State, Board and Spirit

Position, Player, GameItem and Piece

State and Move

A State object encapsulates all the necessary (and unnecessary) information at a certain point in the game. A Move object is used for describing atomic transitions between states.

From the looks of it right now, we're not going to implement a separate canMakeMove() method as we originally planned, since this will likely be identical to the makeMove method in all aspects, save for the return type.

Simulated boards

Oki, we've thought a bit. It seems that we have to revise the whole way we test for legal moves, since it is nontrivial whether a moving piece becomes doubly hypnotized by an arbritarily long chain of events ocurring because of the move. In essence, any algorithm which tests whether an arbritary move in a given board situation is legal or not will (more or less) have to simulate the move, after testing the bare necessities of legal movement types etc.

It suddenly seems that every move will have to be simulated unless it is clear that no double hypnosis is involved. This, we believe, is a good thing. We separate the movement validation phase from the hypnosis validation phase. This also ought to solve the revenge dilemma nicely.

c3-c4(xe5,e6,c4) is an illegal move, but how can we see it without simulating it?

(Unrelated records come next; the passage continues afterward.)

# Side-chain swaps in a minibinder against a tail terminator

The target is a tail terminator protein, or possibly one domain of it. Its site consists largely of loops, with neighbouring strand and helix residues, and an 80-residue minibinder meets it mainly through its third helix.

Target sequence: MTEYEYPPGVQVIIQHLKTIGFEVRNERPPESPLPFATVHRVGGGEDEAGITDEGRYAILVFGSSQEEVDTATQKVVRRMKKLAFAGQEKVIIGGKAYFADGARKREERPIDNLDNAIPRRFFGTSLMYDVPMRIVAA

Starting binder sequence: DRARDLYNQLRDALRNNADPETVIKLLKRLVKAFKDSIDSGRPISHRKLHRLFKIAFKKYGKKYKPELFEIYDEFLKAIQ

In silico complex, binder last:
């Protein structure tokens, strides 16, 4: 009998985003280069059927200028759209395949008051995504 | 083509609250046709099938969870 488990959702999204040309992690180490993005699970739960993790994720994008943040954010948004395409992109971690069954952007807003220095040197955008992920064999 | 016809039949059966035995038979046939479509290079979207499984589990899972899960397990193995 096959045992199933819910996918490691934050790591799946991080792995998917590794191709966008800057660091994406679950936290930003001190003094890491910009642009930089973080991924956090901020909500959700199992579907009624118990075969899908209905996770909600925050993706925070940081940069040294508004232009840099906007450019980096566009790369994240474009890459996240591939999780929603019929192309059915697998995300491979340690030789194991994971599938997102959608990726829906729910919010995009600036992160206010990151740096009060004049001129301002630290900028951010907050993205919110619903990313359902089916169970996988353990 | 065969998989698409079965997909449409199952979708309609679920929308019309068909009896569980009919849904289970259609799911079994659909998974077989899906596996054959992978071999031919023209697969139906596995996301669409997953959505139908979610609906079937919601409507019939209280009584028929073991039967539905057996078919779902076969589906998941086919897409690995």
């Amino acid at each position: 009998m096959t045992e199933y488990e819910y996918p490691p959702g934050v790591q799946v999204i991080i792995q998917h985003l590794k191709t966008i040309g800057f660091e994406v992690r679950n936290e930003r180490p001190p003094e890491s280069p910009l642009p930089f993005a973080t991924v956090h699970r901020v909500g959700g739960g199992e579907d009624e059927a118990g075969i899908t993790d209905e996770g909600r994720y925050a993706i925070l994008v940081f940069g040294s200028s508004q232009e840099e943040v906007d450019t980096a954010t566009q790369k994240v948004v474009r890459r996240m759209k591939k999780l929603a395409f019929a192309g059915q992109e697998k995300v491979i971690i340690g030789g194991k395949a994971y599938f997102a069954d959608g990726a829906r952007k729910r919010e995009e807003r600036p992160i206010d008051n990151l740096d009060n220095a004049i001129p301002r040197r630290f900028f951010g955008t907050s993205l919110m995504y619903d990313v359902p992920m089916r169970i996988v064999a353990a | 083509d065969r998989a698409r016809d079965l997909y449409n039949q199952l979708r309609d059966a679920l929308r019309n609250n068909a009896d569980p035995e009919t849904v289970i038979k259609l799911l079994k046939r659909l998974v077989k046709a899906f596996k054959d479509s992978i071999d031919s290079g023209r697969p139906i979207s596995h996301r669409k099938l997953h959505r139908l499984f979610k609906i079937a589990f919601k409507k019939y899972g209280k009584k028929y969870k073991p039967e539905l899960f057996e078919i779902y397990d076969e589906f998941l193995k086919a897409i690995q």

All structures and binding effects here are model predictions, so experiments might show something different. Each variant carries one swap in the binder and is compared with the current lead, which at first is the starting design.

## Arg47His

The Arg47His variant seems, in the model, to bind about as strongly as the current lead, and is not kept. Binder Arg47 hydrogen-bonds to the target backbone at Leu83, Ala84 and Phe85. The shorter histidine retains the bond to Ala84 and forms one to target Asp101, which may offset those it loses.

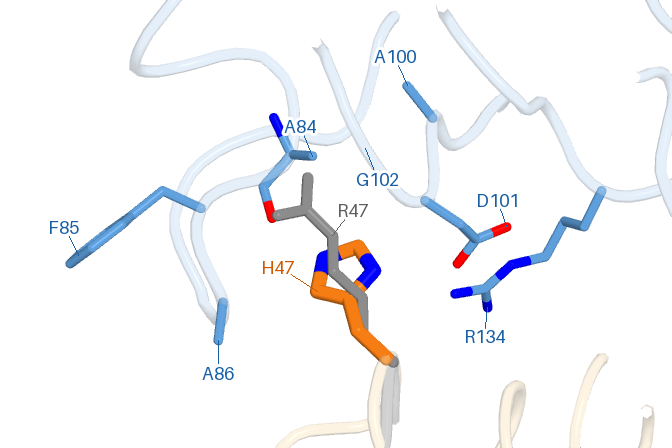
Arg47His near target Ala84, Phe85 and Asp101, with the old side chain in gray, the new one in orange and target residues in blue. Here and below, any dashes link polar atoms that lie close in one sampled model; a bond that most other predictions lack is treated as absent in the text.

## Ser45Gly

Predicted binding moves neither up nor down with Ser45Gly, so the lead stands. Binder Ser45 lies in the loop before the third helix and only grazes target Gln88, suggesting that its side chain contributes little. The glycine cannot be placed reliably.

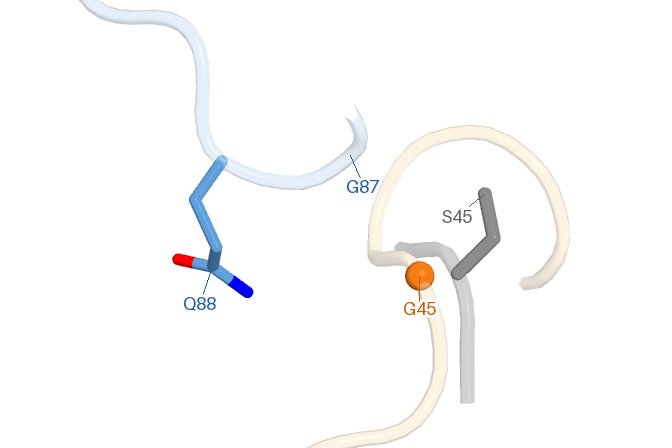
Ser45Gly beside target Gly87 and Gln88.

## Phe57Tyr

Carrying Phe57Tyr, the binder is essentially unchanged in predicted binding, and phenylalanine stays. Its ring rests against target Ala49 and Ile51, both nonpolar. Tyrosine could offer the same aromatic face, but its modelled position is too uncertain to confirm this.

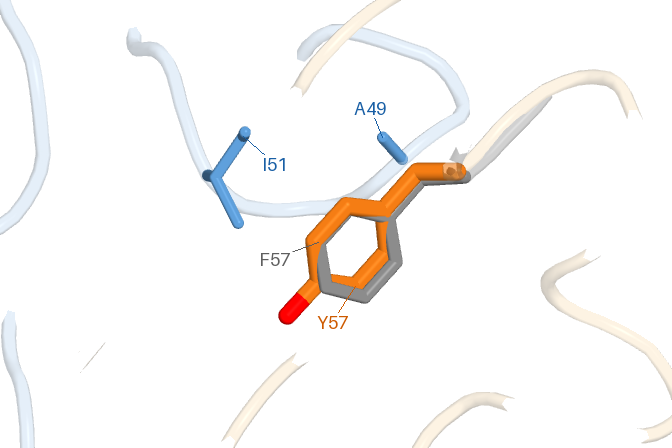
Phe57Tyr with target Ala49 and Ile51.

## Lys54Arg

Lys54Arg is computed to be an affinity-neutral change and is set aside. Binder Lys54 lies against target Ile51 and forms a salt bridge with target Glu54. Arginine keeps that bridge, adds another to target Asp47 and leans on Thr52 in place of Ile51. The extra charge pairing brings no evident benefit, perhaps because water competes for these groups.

Another reason this is a good idea:

c1-c3 is not allowed either

Double moves are not as simple as we thought, once again because of those pesky chameleons.

Update: This is much worse than we thought. Now we really need simulated boards. Look at this:

Situation I: Holy smokes! The white chameleon does c1-c3(xf7) by escaping from indirect hypnosis through its indirect vengefulness/enthusiasm, killing of an opponent chameleon in the process! Yowza!

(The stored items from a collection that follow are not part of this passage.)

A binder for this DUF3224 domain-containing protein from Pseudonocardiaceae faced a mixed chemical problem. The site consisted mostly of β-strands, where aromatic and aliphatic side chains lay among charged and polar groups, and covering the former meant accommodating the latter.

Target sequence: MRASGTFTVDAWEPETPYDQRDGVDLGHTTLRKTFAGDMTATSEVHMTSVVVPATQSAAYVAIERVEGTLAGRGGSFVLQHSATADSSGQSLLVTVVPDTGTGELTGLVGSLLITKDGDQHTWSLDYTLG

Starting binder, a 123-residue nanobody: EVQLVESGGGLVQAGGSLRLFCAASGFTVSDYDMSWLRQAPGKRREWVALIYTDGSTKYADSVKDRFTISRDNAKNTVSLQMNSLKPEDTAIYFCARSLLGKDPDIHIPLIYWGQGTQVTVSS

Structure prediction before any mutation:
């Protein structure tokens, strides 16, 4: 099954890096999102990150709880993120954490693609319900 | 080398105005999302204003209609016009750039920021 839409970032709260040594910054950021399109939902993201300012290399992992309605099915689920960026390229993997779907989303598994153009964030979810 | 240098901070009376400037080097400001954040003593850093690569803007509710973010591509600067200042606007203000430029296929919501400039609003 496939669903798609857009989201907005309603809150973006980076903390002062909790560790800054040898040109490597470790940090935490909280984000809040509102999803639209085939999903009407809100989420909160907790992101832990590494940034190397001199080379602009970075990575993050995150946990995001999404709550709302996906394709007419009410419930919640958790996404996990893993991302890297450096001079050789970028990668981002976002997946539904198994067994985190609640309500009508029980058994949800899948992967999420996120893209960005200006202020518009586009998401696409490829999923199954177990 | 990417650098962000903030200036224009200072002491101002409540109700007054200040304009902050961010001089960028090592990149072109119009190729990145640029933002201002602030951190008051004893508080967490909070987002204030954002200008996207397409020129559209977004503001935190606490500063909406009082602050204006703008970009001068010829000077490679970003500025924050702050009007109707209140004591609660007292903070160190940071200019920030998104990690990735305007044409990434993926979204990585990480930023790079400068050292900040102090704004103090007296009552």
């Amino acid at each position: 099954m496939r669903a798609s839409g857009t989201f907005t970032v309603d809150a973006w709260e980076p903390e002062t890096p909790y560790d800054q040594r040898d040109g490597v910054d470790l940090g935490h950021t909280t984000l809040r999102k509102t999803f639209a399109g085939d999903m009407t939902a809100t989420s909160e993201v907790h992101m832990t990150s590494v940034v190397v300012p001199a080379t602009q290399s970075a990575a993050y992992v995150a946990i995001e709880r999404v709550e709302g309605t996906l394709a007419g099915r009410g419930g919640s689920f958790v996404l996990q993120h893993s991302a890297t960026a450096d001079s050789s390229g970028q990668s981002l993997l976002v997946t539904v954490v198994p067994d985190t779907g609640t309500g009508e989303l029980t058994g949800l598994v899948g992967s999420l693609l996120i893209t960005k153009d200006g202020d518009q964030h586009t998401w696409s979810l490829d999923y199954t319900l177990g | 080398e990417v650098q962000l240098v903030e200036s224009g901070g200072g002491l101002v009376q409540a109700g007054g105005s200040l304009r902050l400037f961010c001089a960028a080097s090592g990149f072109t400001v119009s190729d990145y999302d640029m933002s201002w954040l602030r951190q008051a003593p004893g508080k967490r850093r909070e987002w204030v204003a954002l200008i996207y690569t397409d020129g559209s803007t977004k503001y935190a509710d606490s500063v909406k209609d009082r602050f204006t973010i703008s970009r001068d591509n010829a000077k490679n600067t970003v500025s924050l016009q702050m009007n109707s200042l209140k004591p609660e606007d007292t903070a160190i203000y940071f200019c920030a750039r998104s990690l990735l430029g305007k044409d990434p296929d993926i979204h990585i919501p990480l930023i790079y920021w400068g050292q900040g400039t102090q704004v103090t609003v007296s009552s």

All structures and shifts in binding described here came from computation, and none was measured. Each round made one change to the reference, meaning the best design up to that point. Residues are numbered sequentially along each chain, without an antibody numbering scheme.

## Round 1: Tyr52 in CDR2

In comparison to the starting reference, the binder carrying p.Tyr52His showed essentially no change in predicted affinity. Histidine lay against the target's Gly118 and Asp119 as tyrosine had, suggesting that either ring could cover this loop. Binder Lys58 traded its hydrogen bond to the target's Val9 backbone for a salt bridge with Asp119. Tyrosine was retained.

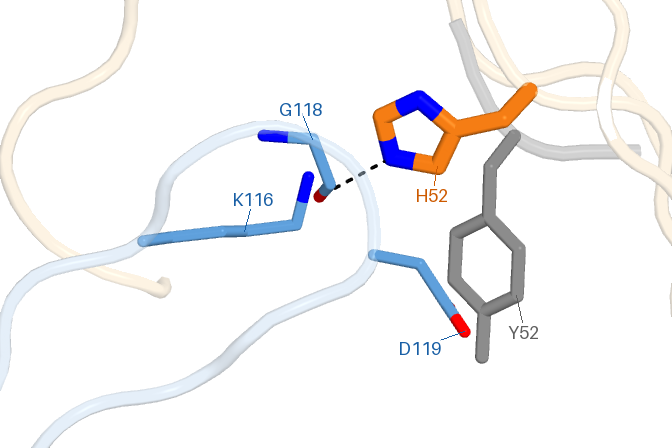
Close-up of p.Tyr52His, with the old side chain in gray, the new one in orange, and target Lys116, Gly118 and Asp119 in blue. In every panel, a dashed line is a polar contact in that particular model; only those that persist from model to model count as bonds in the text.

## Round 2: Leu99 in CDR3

Also, we're a bit unsure about this one...

Situation II: Same move, c1-c3(xf7), but now the double hypnosis is made during the intermediate step (b2) in the eager move, but not in the resulting position. Does that count?

Update: During lunch, we just couldn't stop ourselves, and made up two more variations on the theme. Here they are.

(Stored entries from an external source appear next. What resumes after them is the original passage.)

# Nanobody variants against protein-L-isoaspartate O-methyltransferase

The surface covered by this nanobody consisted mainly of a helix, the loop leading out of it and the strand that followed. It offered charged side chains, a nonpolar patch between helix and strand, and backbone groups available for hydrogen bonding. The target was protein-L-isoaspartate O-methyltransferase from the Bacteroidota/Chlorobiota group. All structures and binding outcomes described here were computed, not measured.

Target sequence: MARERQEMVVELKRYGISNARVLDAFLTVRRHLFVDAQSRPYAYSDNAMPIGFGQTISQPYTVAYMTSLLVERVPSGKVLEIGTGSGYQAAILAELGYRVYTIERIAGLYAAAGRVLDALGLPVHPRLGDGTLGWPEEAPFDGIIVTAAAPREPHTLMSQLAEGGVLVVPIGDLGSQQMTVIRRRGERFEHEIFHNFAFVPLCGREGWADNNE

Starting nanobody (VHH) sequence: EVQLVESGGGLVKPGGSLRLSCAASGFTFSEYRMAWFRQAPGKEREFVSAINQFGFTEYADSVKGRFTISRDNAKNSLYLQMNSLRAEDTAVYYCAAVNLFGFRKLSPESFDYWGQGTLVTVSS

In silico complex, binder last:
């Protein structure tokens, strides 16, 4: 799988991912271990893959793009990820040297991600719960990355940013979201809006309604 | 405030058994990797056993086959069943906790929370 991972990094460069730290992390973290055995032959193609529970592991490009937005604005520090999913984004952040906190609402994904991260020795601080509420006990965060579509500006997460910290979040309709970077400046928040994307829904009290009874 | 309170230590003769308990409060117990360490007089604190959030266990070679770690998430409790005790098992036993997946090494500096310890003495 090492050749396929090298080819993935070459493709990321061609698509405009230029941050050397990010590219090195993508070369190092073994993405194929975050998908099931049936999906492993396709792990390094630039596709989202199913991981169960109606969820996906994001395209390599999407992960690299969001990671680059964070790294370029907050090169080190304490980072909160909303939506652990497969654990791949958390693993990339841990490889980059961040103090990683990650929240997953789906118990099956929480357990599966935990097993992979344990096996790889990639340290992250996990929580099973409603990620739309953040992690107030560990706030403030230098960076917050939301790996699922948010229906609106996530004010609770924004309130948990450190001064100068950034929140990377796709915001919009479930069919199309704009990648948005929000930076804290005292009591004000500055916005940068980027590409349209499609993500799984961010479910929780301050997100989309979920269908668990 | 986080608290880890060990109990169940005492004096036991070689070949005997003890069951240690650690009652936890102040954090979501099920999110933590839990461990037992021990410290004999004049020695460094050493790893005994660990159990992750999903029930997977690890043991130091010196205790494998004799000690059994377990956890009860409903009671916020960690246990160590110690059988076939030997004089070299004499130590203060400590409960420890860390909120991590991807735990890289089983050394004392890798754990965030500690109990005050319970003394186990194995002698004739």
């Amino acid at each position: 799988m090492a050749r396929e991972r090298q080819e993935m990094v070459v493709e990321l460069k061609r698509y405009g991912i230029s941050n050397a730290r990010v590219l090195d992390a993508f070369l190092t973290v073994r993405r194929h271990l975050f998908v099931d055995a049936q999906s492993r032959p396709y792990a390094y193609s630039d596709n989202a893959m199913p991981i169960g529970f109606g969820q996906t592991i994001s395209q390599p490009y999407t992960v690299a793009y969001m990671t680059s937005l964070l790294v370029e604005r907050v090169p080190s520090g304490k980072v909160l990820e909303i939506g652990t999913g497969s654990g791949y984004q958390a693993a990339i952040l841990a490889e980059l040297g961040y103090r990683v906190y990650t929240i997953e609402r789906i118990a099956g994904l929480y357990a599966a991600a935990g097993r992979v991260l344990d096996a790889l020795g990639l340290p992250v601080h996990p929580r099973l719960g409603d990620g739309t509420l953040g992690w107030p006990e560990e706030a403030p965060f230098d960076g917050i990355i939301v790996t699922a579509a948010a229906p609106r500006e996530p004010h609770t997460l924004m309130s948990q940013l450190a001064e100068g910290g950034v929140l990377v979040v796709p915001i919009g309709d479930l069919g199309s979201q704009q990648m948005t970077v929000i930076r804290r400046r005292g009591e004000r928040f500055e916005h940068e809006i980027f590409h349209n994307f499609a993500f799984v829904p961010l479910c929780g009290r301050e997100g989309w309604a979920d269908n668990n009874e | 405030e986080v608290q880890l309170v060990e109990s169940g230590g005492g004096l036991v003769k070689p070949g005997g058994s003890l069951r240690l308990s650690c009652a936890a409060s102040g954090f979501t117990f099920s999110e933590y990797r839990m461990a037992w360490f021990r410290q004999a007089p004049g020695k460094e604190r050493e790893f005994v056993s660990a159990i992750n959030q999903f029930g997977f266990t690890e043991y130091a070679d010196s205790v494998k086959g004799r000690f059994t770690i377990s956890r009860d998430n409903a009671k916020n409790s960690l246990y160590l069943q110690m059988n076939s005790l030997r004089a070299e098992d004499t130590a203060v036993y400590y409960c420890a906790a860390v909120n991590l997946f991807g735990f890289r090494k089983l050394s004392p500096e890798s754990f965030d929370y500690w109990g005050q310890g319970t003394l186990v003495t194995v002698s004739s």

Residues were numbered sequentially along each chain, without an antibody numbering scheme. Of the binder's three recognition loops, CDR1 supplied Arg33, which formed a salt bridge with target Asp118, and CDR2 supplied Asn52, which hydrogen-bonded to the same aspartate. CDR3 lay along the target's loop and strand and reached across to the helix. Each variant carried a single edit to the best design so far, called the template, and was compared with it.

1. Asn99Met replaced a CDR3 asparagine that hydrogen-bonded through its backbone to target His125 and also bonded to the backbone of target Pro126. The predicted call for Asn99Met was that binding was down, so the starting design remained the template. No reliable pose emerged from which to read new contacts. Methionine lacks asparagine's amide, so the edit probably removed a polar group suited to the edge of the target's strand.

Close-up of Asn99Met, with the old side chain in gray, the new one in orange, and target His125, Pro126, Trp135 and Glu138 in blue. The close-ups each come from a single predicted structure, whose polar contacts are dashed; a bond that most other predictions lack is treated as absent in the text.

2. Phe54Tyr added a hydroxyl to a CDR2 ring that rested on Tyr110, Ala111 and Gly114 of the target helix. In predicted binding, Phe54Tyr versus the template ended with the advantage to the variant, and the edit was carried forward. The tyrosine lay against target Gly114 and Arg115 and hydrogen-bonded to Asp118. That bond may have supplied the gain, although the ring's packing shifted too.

Situation III: We have agreed to make this move (c1-c3(xc3)) illegal.

Situation IV: A black jedi at d3. Same thinking as in situation II, but we also need to make sure that the jedi cannot do an en passant (d3-c2(xc3)) in the next move.

Equilibrium

Define equilibrium as something a state can be in, namely when no piece is standing in double hypnosis. All valid states are in equilibrium. In order to reach equilibrium, one must remove pieces, but removing all doubly hypnotized pieces isn't enough, since this procedure sometimes uncovers other pieces which might then become doubly hypnotized. The effect created by this iterative removal is called cascading.

In the above board position, white is to move. The move h7-h8(S)(x...) will result in a cascade of double hypnoses which removes all pieces on the board except the promoted shaman. The cascading will consist of six steps — it is conjectured that there can never be more than eight steps in a cascade.

Move and Movement

The classes Move and Movement are two altogether different beasts. Moves transform one state into another, while movements are filters for allowed piece repositionings across the board.

Move and Notation

When creating a new Move object, the standard way to do it is through a Notation factory method. This for two reasons: we don't want to tie one notation irrevocably into the core of the game, and further, we want the selection of the correct Move subclass to be made for us. This is exactly what the Notation interface does.

Server, Client and Monolithic

This being a large project already, we will start by fully implementing Monolithic first.

However, we do have a few nice ideas about the message-passing between the client and the server. If they could pass proofs between each other, they could pinpoint possible disagreements to a much higher degree — they would still not agree, but they would disagree at a sometimes much smaller scale.